* Problem *
An exact copy of the data is needed, but without any of its images.

* The data *
+++

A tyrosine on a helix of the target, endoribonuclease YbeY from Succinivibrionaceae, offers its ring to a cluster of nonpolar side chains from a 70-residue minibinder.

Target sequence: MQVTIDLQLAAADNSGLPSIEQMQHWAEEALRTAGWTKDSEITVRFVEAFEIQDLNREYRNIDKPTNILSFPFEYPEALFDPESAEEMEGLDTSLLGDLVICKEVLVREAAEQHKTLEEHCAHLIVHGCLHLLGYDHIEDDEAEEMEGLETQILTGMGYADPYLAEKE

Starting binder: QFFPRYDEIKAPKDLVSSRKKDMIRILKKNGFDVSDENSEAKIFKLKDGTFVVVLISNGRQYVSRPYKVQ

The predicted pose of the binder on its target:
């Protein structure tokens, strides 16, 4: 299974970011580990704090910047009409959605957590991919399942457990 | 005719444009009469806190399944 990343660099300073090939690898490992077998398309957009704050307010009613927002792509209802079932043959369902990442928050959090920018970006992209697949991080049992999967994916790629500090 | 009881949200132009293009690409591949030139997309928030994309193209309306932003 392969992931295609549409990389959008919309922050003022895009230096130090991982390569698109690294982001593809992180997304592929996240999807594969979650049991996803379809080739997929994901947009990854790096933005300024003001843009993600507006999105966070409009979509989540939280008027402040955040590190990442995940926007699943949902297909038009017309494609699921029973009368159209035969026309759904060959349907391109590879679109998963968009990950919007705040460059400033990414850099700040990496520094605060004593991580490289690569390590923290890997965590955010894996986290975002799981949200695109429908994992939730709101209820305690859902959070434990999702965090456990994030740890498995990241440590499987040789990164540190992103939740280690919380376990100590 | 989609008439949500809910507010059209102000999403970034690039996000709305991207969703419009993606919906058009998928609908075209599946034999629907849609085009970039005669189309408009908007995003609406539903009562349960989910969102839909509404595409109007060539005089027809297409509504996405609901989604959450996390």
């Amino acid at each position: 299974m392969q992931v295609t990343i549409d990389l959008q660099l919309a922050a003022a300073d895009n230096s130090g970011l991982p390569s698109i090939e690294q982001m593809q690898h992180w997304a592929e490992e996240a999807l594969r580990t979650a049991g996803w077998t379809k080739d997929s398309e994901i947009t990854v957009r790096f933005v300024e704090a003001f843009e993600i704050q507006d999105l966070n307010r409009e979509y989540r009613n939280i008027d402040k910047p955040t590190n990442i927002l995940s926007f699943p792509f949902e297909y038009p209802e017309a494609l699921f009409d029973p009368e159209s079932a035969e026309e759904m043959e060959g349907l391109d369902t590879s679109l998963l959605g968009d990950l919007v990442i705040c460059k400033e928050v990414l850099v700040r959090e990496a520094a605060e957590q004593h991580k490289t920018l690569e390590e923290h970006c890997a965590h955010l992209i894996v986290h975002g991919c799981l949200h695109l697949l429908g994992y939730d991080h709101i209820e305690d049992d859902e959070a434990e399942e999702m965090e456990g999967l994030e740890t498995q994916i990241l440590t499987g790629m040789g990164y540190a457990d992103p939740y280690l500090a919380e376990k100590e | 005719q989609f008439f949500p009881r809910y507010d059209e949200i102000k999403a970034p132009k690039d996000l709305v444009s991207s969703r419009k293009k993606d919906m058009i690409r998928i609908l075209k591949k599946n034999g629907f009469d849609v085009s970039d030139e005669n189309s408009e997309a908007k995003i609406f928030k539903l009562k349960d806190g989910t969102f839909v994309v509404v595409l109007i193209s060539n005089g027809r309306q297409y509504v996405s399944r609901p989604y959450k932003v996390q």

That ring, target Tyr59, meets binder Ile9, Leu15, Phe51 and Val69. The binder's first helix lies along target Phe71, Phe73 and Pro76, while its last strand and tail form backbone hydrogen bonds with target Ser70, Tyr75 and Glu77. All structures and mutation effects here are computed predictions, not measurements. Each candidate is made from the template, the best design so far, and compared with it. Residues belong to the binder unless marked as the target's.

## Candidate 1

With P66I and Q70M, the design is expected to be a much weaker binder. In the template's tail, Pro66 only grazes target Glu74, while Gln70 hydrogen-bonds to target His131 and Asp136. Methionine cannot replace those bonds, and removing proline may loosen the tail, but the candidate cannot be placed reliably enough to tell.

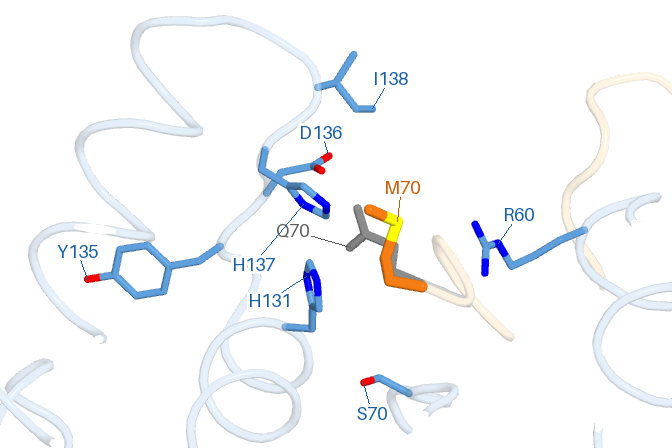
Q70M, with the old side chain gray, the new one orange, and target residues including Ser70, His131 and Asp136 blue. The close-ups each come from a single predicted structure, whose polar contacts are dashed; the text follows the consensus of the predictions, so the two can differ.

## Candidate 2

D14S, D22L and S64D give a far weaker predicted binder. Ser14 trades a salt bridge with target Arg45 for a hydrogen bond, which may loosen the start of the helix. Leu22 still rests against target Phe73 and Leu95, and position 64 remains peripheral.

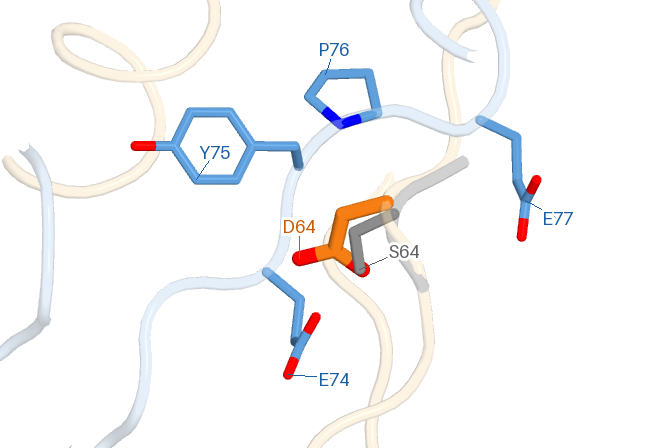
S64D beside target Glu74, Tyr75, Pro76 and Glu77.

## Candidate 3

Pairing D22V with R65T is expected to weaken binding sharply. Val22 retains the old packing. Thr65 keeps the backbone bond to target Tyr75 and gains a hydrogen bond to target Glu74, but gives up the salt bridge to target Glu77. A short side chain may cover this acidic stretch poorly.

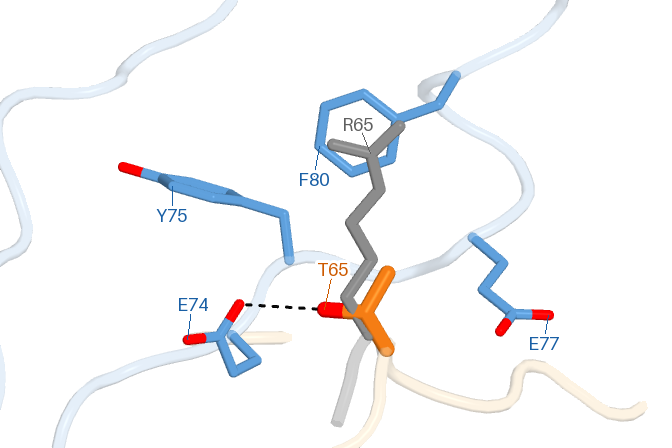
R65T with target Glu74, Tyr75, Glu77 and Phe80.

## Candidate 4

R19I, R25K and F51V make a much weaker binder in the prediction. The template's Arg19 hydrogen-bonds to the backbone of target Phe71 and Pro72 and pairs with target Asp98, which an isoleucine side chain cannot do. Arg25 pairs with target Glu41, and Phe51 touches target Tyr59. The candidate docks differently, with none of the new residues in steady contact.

+++

* Completed task *
A tyrosine on a helix of the target, endoribonuclease YbeY from Succinivibrionaceae, offers its ring to a cluster of nonpolar side chains from a 70-residue minibinder.

Target sequence: MQVTIDLQLAAADNSGLPSIEQMQHWAEEALRTAGWTKDSEITVRFVEAFEIQDLNREYRNIDKPTNILSFPFEYPEALFDPESAEEMEGLDTSLLGDLVICKEVLVREAAEQHKTLEEHCAHLIVHGCLHLLGYDHIEDDEAEEMEGLETQILTGMGYADPYLAEKE

Starting binder: QFFPRYDEIKAPKDLVSSRKKDMIRILKKNGFDVSDENSEAKIFKLKDGTFVVVLISNGRQYVSRPYKVQ

The predicted pose of the binder on its target:
């Protein structure tokens, strides 16, 4: 299974970011580990704090910047009409959605957590991919399942457990 | 005719444009009469806190399944 990343660099300073090939690898490992077998398309957009704050307010009613927002792509209802079932043959369902990442928050959090920018970006992209697949991080049992999967994916790629500090 | 009881949200132009293009690409591949030139997309928030994309193209309306932003 392969992931295609549409990389959008919309922050003022895009230096130090991982390569698109690294982001593809992180997304592929996240999807594969979650049991996803379809080739997929994901947009990854790096933005300024003001843009993600507006999105966070409009979509989540939280008027402040955040590190990442995940926007699943949902297909038009017309494609699921029973009368159209035969026309759904060959349907391109590879679109998963968009990950919007705040460059400033990414850099700040990496520094605060004593991580490289690569390590923290890997965590955010894996986290975002799981949200695109429908994992939730709101209820305690859902959070434990999702965090456990994030740890498995990241440590499987040789990164540190992103939740280690919380376990100590 | 989609008439949500809910507010059209102000999403970034690039996000709305991207969703419009993606919906058009998928609908075209599946034999629907849609085009970039005669189309408009908007995003609406539903009562349960989910969102839909509404595409109007060539005089027809297409509504996405609901989604959450996390």
């Amino acid at each position: 299974m392969q992931v295609t990343i549409d990389l959008q660099l919309a922050a003022a300073d895009n230096s130090g970011l991982p390569s698109i090939e690294q982001m593809q690898h992180w997304a592929e490992e996240a999807l594969r580990t979650a049991g996803w077998t379809k080739d997929s398309e994901i947009t990854v957009r790096f933005v300024e704090a003001f843009e993600i704050q507006d999105l966070n307010r409009e979509y989540r009613n939280i008027d402040k910047p955040t590190n990442i927002l995940s926007f699943p792509f949902e297909y038009p209802e017309a494609l699921f009409d029973p009368e159209s079932a035969e026309e759904m043959e060959g349907l391109d369902t590879s679109l998963l959605g968009d990950l919007v990442i705040c460059k400033e928050v990414l850099v700040r959090e990496a520094a605060e957590q004593h991580k490289t920018l690569e390590e923290h970006c890997a965590h955010l992209i894996v986290h975002g991919c799981l949200h695109l697949l429908g994992y939730d991080h709101i209820e305690d049992d859902e959070a434990e399942e999702m965090e456990g999967l994030e740890t498995q994916i990241l440590t499987g790629m040789g990164y540190a457990d992103p939740y280690l500090a919380e376990k100590e | 005719q989609f008439f949500p009881r809910y507010d059209e949200i102000k999403a970034p132009k690039d996000l709305v444009s991207s969703r419009k293009k993606d919906m058009i690409r998928i609908l075209k591949k599946n034999g629907f009469d849609v085009s970039d030139e005669n189309s408009e997309a908007k995003i609406f928030k539903l009562k349960d806190g989910t969102f839909v994309v509404v595409l109007i193209s060539n005089g027809r309306q297409y509504v996405s399944r609901p989604y959450k932003v996390q």

That ring, target Tyr59, meets binder Ile9, Leu15, Phe51 and Val69. The binder's first helix lies along target Phe71, Phe73 and Pro76, while its last strand and tail form backbone hydrogen bonds with target Ser70, Tyr75 and Glu77. All structures and mutation effects here are computed predictions, not measurements. Each candidate is made from the template, the best design so far, and compared with it. Residues belong to the binder unless marked as the target's.

## Candidate 1

With P66I and Q70M, the design is expected to be a much weaker binder. In the template's tail, Pro66 only grazes target Glu74, while Gln70 hydrogen-bonds to target His131 and Asp136. Methionine cannot replace those bonds, and removing proline may loosen the tail, but the candidate cannot be placed reliably enough to tell.

Q70M, with the old side chain gray, the new one orange, and target residues including Ser70, His131 and Asp136 blue. The close-ups each come from a single predicted structure, whose polar contacts are dashed; the text follows the consensus of the predictions, so the two can differ.

## Candidate 2

D14S, D22L and S64D give a far weaker predicted binder. Ser14 trades a salt bridge with target Arg45 for a hydrogen bond, which may loosen the start of the helix. Leu22 still rests against target Phe73 and Leu95, and position 64 remains peripheral.

S64D beside target Glu74, Tyr75, Pro76 and Glu77.

## Candidate 3

Pairing D22V with R65T is expected to weaken binding sharply. Val22 retains the old packing. Thr65 keeps the backbone bond to target Tyr75 and gains a hydrogen bond to target Glu74, but gives up the salt bridge to target Glu77. A short side chain may cover this acidic stretch poorly.

R65T with target Glu74, Tyr75, Glu77 and Phe80.

## Candidate 4

R19I, R25K and F51V make a much weaker binder in the prediction. The template's Arg19 hydrogen-bonds to the backbone of target Phe71 and Pro72 and pairs with target Asp98, which an isoleucine side chain cannot do. Arg25 pairs with target Glu41, and Phe51 touches target Tyr59. The candidate docks differently, with none of the new residues in steady contact.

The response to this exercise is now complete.